Google’s multi-architecture momentum: Scaling critical workloads on Arm 

Google is strategically migrating critical infrastructure workloads to Arm, reshaping how large-scale services are built and deployed. Today, major Google applications, including Gmail and YouTube, run on Arm and x86 simultaneously, and more than 30,000 internal applications have already been migrated to Arm-based systems.  

Importantly, this transition didn’t require massive code rewrites. Thanks to modern compilers and build systems, most architectural differences are handled automatically at compile time, highlighting the maturity and readiness of today’s Arm software ecosystem. This means Google’s teams can focus more time optimizing the DevOps layer, and updating tests, workflows, and deployment systems to support a multi-architecture-aware pipeline. 
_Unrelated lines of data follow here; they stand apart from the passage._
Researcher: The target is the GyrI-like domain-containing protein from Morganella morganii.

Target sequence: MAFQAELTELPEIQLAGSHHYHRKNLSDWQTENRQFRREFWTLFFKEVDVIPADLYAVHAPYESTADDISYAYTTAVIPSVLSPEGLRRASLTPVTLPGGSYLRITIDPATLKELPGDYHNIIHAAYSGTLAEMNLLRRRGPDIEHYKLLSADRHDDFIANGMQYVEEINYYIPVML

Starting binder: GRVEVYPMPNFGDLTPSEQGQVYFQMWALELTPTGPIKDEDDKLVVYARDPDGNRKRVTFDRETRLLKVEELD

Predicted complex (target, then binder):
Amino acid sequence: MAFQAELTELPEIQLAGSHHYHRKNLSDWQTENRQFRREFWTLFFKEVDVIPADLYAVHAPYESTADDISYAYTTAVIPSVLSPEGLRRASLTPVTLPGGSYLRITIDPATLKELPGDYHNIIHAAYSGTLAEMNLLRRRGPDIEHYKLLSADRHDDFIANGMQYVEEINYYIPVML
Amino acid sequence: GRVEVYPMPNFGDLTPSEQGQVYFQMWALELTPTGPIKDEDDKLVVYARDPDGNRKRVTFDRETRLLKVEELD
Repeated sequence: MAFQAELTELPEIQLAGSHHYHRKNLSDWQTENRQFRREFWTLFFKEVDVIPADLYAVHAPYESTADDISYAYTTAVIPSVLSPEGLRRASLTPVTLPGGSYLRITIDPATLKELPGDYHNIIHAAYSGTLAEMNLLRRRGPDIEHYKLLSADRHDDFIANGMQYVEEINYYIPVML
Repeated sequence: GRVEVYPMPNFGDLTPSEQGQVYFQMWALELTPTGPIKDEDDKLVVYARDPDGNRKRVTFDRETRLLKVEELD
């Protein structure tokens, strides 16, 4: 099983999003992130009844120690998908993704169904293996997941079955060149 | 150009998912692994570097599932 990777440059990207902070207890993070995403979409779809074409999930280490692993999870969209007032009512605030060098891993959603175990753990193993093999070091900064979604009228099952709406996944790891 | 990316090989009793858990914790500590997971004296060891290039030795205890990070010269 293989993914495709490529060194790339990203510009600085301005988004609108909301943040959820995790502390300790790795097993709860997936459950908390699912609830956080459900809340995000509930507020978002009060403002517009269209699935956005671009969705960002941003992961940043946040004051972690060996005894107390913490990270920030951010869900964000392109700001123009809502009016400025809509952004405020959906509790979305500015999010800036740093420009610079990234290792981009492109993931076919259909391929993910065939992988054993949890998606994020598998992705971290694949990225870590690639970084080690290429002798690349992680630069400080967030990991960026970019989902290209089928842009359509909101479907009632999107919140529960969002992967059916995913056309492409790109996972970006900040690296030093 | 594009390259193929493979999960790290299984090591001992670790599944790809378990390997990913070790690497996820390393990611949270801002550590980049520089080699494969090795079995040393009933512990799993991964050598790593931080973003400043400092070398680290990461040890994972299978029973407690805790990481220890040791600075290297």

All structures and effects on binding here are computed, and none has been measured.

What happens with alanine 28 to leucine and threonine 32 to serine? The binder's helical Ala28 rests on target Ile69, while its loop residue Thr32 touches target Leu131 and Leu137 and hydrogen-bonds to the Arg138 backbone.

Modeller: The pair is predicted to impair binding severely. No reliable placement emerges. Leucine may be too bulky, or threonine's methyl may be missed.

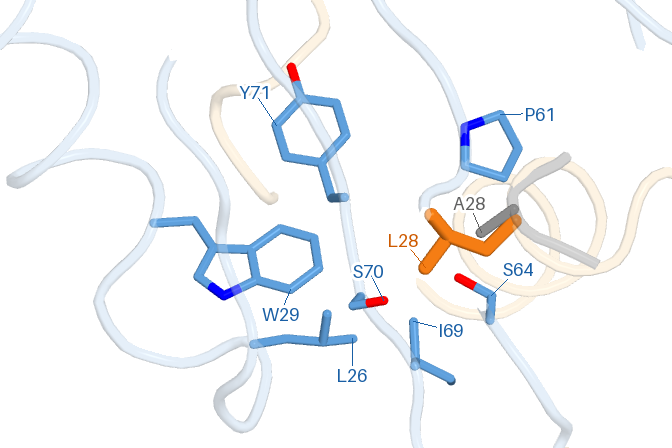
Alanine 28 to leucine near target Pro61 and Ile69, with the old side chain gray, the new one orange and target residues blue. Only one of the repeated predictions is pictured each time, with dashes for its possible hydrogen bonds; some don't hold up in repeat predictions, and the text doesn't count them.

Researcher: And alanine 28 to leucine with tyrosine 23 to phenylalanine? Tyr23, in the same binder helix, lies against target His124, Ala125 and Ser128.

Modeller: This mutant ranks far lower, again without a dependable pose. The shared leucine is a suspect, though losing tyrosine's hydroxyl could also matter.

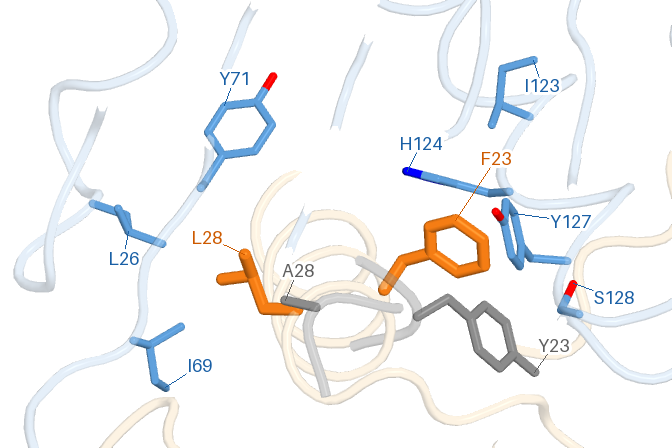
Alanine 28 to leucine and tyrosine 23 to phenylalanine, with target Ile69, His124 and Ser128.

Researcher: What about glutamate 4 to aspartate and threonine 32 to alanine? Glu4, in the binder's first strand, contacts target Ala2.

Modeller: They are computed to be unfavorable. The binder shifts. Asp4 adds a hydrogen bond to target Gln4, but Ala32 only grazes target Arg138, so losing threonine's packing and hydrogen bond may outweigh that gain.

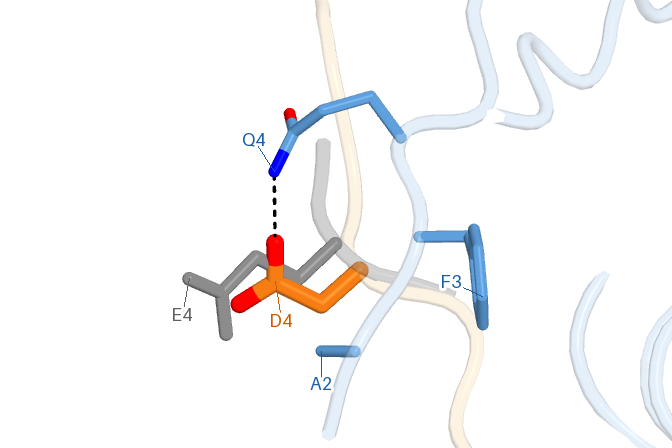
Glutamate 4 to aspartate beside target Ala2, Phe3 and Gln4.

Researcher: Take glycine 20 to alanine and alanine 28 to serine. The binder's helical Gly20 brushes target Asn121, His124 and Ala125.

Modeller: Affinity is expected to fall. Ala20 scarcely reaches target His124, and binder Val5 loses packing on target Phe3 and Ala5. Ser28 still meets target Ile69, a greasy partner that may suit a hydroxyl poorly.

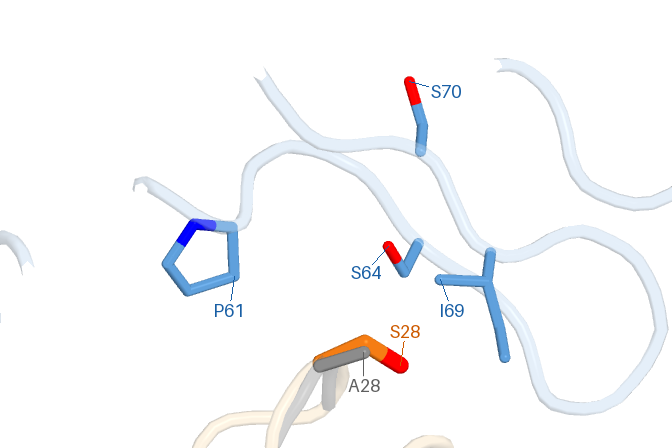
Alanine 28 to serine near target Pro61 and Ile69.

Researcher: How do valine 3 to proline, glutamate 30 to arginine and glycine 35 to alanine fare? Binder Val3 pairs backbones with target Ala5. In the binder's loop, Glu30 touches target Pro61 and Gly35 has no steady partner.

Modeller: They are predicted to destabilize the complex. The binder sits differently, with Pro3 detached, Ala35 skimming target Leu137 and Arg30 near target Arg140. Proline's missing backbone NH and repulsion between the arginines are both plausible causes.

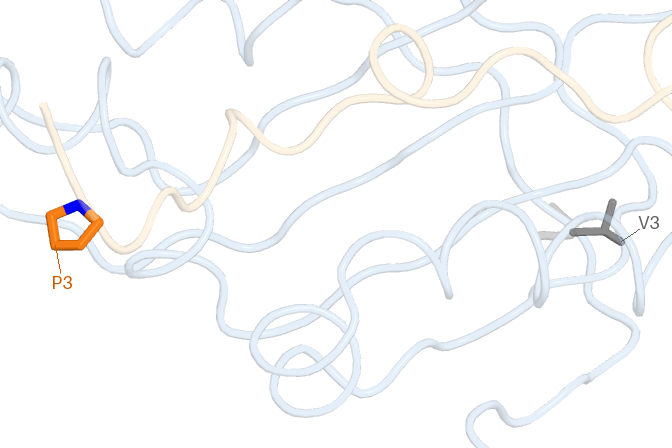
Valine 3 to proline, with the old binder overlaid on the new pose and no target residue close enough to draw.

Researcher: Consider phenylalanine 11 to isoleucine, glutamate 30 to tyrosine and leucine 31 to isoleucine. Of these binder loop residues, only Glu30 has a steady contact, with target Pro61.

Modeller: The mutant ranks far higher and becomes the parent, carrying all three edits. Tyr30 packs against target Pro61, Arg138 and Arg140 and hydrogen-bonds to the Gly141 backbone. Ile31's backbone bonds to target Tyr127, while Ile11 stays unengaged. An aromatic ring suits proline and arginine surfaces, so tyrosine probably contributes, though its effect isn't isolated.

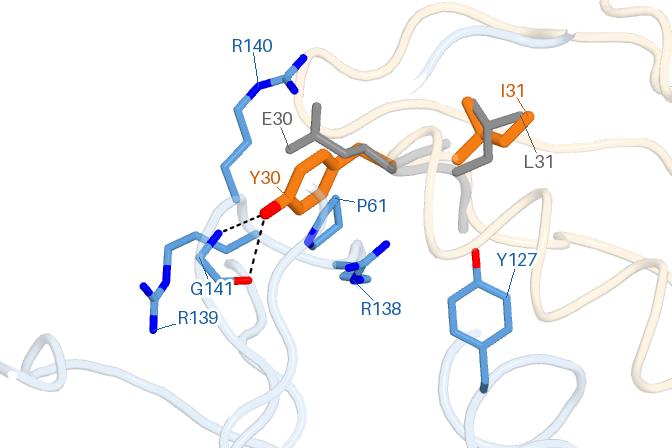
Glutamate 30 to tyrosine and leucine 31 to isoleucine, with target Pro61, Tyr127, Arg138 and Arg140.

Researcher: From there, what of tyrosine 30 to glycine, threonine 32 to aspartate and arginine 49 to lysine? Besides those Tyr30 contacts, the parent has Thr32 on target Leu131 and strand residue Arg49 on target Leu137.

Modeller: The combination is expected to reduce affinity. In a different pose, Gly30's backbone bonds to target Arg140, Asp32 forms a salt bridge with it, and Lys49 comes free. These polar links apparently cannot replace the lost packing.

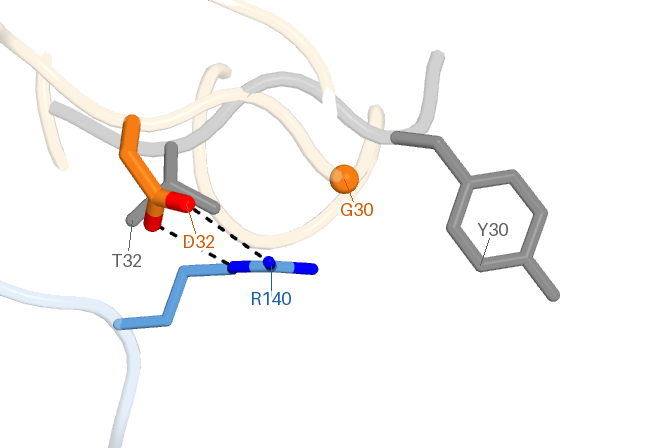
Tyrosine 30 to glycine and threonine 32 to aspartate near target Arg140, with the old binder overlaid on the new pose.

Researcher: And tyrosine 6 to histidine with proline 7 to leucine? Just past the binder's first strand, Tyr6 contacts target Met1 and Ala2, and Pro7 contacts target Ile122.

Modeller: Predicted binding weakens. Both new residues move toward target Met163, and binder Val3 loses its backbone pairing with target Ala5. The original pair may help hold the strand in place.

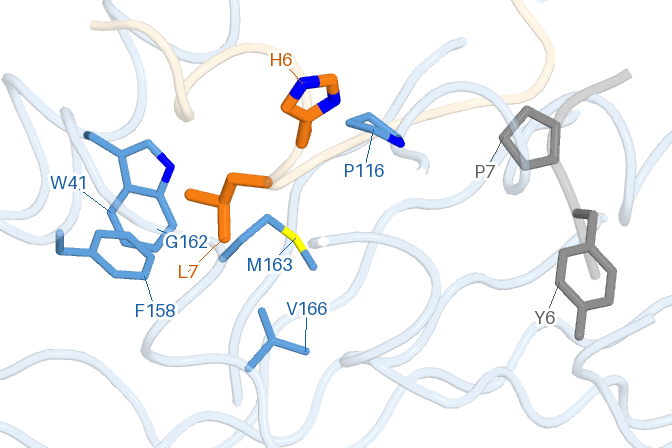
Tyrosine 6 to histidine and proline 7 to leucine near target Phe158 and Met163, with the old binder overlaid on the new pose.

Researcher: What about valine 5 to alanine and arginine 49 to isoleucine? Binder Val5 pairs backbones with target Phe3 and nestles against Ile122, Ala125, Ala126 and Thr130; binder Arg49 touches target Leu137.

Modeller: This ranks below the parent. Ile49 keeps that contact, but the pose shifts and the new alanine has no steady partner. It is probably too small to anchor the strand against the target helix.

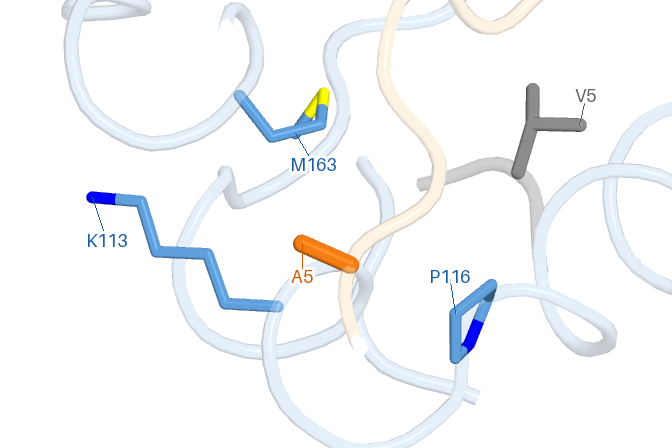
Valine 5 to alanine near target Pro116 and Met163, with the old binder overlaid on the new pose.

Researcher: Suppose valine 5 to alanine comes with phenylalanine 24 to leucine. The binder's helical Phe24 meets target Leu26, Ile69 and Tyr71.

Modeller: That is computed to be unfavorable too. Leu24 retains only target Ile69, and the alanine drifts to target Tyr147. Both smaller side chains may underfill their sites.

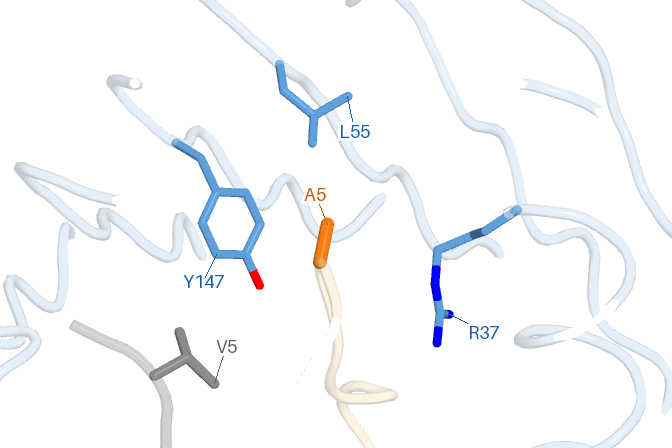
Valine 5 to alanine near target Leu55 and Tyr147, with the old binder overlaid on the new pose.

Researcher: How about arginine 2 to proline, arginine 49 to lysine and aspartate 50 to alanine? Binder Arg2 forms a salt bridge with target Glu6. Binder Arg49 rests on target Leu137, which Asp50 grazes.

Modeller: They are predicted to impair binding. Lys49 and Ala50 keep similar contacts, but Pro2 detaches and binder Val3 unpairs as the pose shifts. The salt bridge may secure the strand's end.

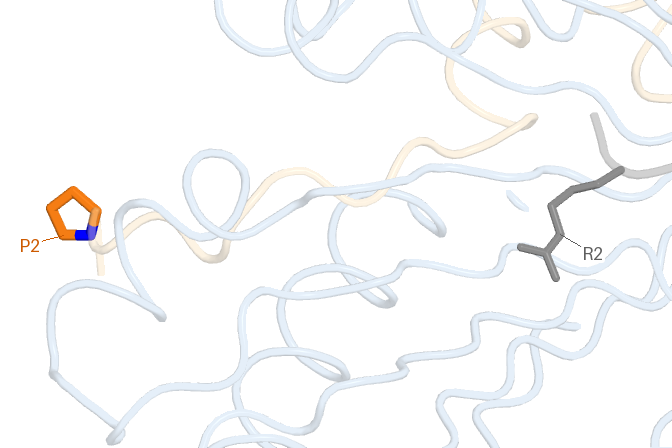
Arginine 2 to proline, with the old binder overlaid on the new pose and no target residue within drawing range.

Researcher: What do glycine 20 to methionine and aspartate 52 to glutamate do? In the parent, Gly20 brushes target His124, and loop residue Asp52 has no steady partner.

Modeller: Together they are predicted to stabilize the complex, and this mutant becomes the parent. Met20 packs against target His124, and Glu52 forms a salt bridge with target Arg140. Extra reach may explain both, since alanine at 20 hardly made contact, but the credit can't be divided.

For any organization considering a similar migration, the transition to an Arm-based infrastructure offers a practical, efficient, and production-ready environment, with ecosystem support that allows developers to maintain velocity without compromise. 

Built for developers and enterprises: A ready ecosystem and immediate gains    

In the current multi-architecture cloud landscape, flexibility is strategic. By building on Arm, Google extends workload-optimized silicon capabilities to its cloud customers, enabling them to fine-tune for performance, energy efficiency, cost, and agility across a broad range of applications and cloud services.  

Since all Axion-based instances run on the same Neoverse foundation customers have direct access to Arm’s mature cloud-native software ecosystem that supports modern container orchestration, observability, CI/CD pipelines, and AI/ML frameworks, among others. Combined with Google’s developer tooling, it enables faster builds, smarter scaling, and better economics.  

To further accelerate the adoption of Google Axion platforms, enterprise customers can access the Arm Cloud Migration program that provides hands-on expertise, migration tools and best practices that organizations can leverage to achieve lower costs, improved performance, and meet greater sustainability objectives in the cloud.